Since his magazine was published, Kent has done several media interviews, and always gets asked the same question: What was the weirdest thing you found?

“The weirdest thing I found was myself out there – the peace and the solitude out there – with my daughter and my girlfriend at the time. I was just connecting with world around me, and nature as New Jersey likes to display. With the river being so polluted, people say it’s crazy to go out on it, but that’s where I found my purpose, and my niche and my direction.”

Travels in our area
Kent also explored tributaries of the Passaic River, like the Pequannock and Pompton rivers, and the Two Bridges area in Lincoln Park.

One day while canoeing with his friend Bill, they decided to come ashore in that area and take a break. There, Kent realized he had stumbled into the infamous “Buttonwoods.”

Buttonwoods is a neighborhood along the banks of the river on the border of Lincoln Park and Wayne, known for being deluged almost yearly, and for the colorful people who choose to live there.

Buttonwoods was immortalized in a Weird NJ story written by Chris Gethard about a “beast” of a man who lived back there.

“The monster ended up being a guy named Shultzy who was over seven feet tall and lived in the floodplain amongst a pile of garbage. He dwelled in an actual house, but it was so obscured by trash that it was barely visible from the overgrown road,” writes Kent in “Nightshade on the Passaic.”

“Chris and Mark were driving by the house when Shultzy suddenly appeared in his greasy pickup truck, and aggressively ran them off the road. Once he had them pinned, Shultzy threatened them from the driver’s seat with nonsensical gibberish,” Kent retells the story.

Shultzy eventually let the weird explorers pass through, and a Lincoln Park police officer later wrote in to Weird NJ to tell them that Shultzy was actually a pretty nice guy, despite his eccentricities. Shultzy had been dead for a few years though by the time Kent visited Buttonwoods.

“I was kind of sad that he was dead. I would have liked to have met him and talked to him,” said Kent. “That’s a cool place. Back in the woods there is tons and tons of junk.”

He explored Shultzy’s abandoned house and snapped several photographs of the site, like the others he explored along the Passaic River that he documented in the special issue.

In the full-color 78-page issue, Kent also documents the Great Piece Meadows, Sharkey’s Dump and the Rockaway Graveyard, squatters’ turf in Newark and Paterson, the river beneath the Pulaski Skyway, famous murder sites along the riverbanks, abandoned mausoleums and assorted, shot-up junk.

Kent said he has often struggled with writing, but writing “Nightshade on the Passaic” was “the easiest thing I’ve done in my life. It was a great project, and I loved it. Doing this was one of the greatest opportunities of my life. It was a most beautiful time.”

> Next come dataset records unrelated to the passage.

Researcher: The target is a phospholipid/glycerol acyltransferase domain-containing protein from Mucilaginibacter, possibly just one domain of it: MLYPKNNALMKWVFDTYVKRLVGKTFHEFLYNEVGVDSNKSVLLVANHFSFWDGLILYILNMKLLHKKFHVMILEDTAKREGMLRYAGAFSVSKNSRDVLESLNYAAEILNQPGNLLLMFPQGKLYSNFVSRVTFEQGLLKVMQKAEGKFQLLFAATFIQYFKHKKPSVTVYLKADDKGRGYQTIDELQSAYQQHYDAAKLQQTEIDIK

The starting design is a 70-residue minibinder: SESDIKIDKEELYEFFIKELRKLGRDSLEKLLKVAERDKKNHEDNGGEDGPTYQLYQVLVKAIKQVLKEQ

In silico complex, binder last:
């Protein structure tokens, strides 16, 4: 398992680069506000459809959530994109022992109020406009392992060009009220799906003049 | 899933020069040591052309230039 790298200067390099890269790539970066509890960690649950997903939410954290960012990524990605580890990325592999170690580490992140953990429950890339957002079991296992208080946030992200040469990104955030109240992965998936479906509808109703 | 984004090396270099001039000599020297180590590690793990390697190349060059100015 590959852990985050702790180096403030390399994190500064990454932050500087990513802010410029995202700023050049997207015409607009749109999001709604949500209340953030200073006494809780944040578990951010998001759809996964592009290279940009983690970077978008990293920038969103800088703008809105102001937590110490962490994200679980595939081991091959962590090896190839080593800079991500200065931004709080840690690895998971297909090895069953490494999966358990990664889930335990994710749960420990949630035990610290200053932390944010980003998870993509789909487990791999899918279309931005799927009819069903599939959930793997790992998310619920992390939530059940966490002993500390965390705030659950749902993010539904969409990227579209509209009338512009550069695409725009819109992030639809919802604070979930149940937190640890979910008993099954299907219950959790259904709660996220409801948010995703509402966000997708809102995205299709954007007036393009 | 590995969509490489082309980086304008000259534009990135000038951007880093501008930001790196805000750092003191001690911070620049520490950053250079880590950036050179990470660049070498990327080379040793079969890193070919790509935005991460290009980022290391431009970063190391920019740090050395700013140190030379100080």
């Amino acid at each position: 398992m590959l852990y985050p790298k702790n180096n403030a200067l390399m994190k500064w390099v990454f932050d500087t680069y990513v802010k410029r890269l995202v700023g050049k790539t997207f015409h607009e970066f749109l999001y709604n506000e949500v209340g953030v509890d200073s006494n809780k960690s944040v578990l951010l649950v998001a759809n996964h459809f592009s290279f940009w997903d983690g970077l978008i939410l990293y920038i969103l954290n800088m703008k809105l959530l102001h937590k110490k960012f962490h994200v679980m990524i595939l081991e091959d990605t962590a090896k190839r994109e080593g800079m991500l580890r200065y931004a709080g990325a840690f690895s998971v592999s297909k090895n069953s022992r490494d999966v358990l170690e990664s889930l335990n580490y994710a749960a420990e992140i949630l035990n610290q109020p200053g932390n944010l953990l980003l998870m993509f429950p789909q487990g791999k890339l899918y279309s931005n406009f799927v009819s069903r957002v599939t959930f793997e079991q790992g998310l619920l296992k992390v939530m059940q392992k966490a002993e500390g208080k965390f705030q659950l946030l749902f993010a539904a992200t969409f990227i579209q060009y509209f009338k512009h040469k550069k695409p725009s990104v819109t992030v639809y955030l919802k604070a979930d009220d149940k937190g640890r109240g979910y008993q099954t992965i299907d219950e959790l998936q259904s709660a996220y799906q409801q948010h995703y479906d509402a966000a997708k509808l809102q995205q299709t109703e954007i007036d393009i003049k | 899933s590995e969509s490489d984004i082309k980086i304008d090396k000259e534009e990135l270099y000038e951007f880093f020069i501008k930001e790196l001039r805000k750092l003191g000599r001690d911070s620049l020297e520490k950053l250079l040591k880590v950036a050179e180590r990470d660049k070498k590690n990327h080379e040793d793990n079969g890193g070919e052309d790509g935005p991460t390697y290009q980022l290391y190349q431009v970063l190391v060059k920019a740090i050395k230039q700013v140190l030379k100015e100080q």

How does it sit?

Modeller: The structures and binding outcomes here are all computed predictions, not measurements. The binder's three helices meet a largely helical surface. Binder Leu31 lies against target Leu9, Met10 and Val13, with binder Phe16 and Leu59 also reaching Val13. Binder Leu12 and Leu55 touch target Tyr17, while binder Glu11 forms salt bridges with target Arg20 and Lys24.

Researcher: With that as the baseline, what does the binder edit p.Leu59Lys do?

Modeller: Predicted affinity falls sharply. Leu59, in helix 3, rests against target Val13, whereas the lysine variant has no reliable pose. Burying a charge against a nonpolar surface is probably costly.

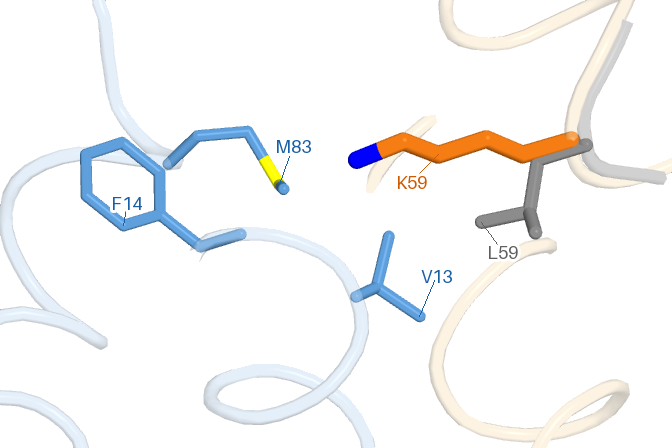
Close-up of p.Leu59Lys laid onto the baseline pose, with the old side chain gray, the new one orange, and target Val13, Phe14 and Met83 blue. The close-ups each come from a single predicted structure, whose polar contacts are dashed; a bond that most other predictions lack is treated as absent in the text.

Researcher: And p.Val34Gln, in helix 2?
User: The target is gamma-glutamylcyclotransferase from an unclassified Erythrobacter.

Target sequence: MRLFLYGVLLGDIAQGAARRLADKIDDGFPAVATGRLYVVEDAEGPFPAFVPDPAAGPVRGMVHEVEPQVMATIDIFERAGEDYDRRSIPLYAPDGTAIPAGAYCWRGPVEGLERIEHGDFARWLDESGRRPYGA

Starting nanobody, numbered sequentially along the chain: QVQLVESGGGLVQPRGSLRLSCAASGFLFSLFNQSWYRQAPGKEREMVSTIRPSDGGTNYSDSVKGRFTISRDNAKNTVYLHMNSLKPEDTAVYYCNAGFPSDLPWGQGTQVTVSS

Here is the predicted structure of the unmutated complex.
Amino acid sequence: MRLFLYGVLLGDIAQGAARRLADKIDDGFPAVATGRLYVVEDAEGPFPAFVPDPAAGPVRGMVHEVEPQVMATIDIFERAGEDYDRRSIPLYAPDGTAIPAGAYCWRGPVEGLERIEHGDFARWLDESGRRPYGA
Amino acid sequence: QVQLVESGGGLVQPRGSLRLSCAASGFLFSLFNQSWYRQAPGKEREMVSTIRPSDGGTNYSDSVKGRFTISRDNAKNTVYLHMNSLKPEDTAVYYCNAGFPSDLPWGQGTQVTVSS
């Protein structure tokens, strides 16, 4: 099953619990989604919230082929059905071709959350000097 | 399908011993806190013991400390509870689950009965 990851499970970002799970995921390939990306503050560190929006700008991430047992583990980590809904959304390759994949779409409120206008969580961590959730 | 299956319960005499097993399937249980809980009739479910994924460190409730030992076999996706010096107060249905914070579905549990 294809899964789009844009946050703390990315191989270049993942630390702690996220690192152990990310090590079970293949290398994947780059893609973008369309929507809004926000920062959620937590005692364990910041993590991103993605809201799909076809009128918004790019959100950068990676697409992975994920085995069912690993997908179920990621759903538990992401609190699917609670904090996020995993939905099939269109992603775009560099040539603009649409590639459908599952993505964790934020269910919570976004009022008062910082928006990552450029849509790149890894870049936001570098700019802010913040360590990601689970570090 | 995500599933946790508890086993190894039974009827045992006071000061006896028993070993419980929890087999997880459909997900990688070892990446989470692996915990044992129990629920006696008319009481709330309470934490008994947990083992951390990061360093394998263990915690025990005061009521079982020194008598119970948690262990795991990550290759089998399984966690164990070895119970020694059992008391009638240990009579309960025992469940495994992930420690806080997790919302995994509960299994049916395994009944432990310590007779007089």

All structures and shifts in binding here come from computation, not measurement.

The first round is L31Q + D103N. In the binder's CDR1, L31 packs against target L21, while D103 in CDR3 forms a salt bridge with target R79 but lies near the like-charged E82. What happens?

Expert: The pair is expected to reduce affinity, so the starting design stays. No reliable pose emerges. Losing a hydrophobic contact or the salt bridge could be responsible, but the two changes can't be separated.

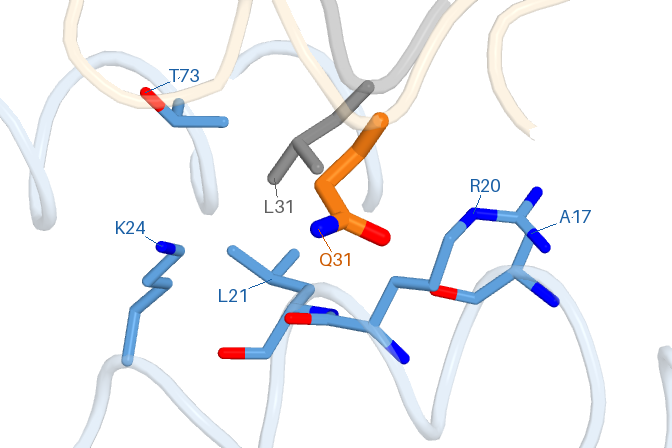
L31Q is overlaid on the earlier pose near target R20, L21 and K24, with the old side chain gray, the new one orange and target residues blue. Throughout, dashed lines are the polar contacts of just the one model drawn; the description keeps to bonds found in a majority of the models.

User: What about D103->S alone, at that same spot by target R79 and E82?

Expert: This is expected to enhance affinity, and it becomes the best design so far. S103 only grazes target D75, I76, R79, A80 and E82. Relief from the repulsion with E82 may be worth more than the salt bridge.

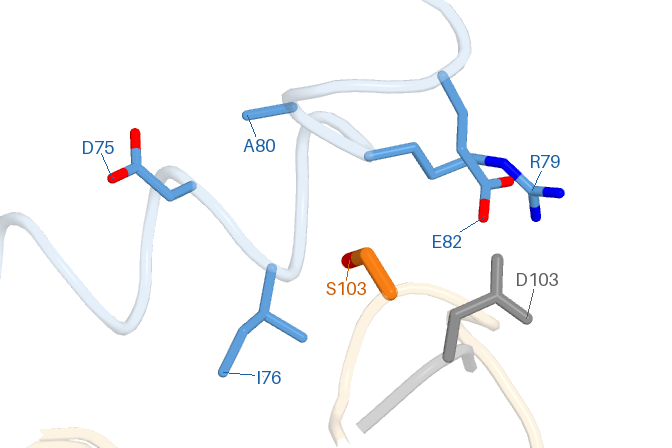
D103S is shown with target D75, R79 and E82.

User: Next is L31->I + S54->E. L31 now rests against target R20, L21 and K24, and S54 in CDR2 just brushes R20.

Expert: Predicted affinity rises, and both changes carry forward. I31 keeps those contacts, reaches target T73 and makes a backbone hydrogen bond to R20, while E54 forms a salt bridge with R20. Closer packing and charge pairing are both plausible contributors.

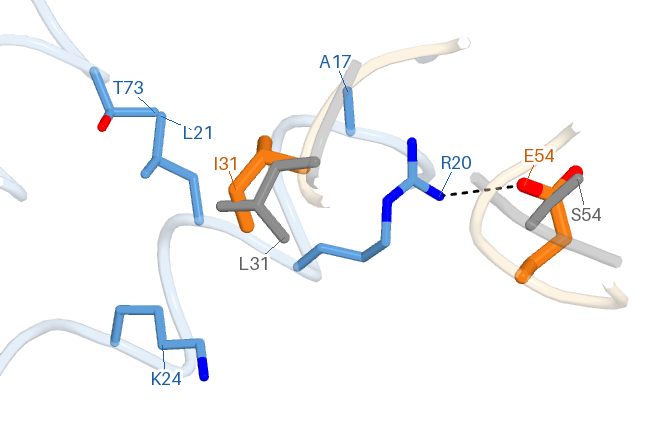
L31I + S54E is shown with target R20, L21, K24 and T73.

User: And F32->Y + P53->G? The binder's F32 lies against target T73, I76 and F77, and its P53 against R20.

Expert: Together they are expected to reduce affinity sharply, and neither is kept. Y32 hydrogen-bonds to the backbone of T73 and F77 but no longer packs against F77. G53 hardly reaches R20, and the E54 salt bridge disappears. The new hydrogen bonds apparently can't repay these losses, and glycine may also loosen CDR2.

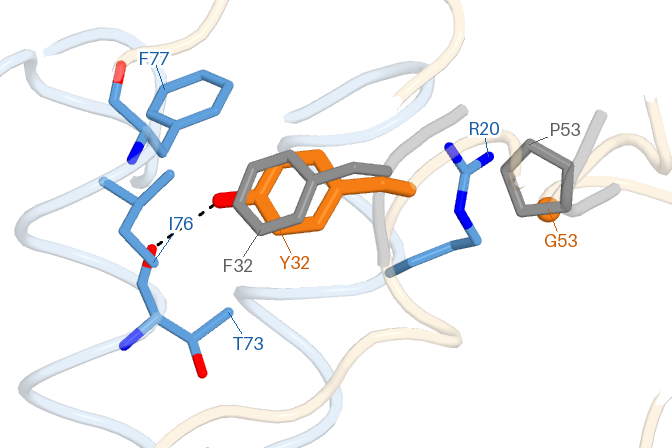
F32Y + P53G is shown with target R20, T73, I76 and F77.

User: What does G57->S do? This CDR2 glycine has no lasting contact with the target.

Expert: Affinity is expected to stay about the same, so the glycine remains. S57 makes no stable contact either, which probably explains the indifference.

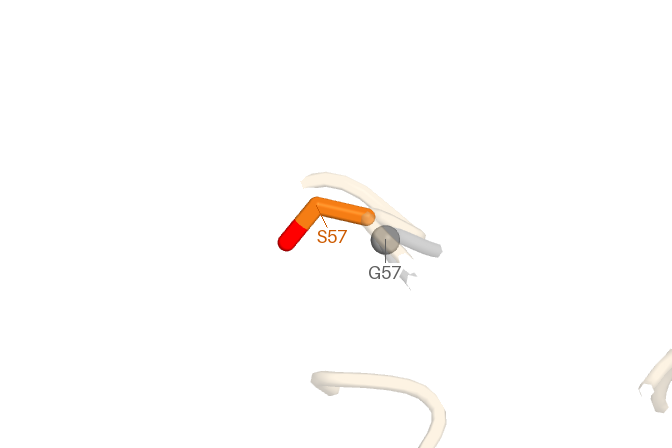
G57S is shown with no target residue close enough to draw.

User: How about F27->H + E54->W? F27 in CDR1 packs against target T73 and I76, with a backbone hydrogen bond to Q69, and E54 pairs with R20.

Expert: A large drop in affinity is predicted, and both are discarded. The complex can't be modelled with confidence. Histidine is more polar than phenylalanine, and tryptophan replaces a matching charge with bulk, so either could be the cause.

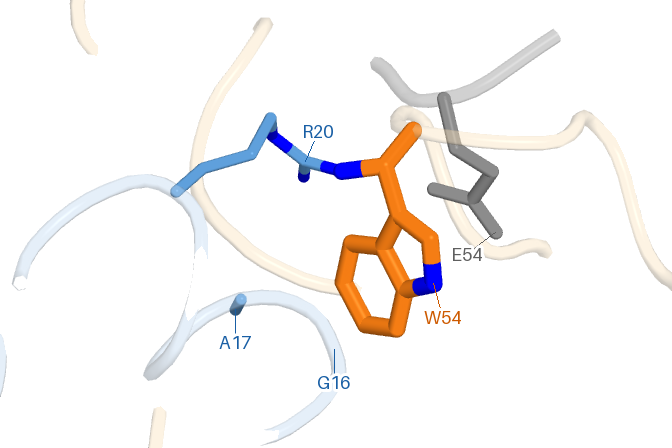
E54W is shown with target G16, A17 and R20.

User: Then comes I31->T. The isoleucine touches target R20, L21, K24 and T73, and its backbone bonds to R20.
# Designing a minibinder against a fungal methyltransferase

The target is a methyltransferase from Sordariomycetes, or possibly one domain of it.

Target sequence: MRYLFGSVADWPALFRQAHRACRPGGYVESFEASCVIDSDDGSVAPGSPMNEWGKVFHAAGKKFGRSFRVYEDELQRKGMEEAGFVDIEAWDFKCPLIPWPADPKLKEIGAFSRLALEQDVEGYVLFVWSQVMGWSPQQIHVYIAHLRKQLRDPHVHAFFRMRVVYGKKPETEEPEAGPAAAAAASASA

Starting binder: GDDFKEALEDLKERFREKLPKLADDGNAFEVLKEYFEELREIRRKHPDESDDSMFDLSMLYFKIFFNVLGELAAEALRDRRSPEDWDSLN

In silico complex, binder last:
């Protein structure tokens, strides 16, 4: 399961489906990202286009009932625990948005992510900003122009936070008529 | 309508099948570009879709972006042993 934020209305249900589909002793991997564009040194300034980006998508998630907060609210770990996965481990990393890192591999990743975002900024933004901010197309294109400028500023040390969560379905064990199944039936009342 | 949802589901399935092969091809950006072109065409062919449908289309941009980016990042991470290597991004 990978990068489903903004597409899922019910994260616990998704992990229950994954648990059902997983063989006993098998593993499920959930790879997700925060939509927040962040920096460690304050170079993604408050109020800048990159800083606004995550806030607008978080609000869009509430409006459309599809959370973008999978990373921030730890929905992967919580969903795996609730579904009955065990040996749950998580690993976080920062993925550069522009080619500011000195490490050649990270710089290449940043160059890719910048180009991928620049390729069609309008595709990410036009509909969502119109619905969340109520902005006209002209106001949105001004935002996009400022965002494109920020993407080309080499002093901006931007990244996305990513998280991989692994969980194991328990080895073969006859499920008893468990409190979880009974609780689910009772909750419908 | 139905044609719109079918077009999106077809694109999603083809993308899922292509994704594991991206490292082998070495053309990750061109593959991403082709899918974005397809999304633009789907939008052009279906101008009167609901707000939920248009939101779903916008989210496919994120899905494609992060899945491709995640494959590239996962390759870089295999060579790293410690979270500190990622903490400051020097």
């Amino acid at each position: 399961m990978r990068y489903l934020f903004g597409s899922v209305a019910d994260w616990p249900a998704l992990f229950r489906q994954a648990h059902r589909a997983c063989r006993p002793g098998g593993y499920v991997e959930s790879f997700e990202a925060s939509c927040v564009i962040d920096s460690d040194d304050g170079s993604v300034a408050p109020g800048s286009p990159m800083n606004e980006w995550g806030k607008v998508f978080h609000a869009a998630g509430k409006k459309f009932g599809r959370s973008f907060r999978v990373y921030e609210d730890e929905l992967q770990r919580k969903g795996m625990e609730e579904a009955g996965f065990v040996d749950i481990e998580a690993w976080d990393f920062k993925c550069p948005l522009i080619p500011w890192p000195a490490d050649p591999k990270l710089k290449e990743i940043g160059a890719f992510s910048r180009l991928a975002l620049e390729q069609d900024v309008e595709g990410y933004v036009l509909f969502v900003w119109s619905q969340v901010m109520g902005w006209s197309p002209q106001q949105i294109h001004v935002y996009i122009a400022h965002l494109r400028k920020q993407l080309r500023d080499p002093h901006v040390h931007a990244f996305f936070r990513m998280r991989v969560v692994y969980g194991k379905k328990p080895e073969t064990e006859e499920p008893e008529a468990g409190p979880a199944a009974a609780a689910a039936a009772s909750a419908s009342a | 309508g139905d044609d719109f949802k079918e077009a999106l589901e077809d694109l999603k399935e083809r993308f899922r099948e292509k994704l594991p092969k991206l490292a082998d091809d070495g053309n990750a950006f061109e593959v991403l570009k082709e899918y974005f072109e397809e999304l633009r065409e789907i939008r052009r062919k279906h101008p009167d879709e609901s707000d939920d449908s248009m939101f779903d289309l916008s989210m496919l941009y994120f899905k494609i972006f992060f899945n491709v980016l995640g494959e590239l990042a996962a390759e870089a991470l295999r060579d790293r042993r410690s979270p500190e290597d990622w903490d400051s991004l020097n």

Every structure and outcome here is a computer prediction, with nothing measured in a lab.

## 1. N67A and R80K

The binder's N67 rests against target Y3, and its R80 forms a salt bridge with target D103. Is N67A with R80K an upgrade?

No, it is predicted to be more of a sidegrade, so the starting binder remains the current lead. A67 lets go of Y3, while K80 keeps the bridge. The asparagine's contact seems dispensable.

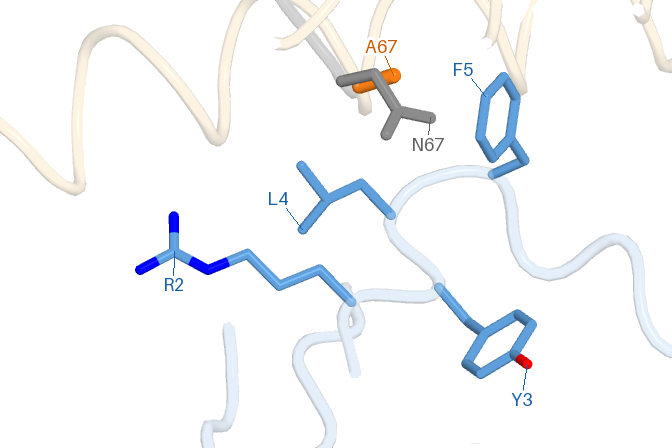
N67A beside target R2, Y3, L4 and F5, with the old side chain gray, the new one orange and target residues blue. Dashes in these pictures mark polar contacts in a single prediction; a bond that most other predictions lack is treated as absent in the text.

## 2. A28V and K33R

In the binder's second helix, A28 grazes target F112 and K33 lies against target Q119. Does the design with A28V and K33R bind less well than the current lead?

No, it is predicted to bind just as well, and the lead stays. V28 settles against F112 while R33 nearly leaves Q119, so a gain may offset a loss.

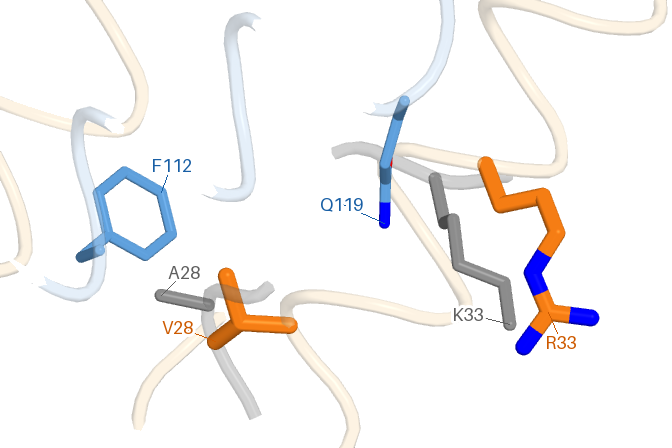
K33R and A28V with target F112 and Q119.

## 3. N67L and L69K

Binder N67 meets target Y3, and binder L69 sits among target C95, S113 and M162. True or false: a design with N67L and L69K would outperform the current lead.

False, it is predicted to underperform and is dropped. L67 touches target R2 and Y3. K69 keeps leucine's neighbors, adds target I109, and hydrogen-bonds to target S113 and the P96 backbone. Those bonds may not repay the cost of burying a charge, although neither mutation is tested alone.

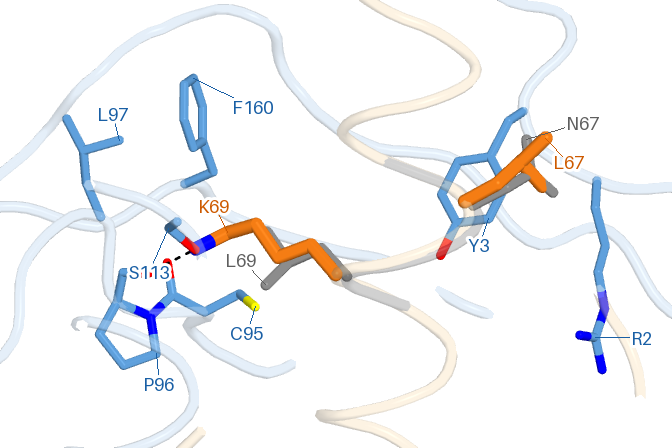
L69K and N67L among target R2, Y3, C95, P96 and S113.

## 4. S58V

With the success of “Nightshade,” Kent hopes to continue his writing career.

“Everyone hated me for ‘gasstationthoughts,’ but people really love “‘Nightshade on the Passaic.”’ It’s crossing boundaries, and going beyond Weird NJ readers to people who’ve grown up around here and grown up on the Passaic all their lives. It’s cool to have my writing reaching a broader audience rather than these underground freaks and psychos,” said Kent.

In the future, Kent wants to do a documentary of the Passaic River, exploring all 80 miles of it with cameras running. He would also like to do a sequel to “Nightshade on the Passaic” called “Nightshade on the Tigris.”

He wants to explore the river in the cradle of civilization with the U.S. military, but Mark and Mark have passed on that idea, saying it is too dangerous.

“I’ve been on the Passaic through Paterson. How could it be more dangerous than that?” laughed Kent.

The high school dropout is beaming with pride at his successful writing career. He now wants to concentrate on getting his novel “Matt & Jess Forever” published.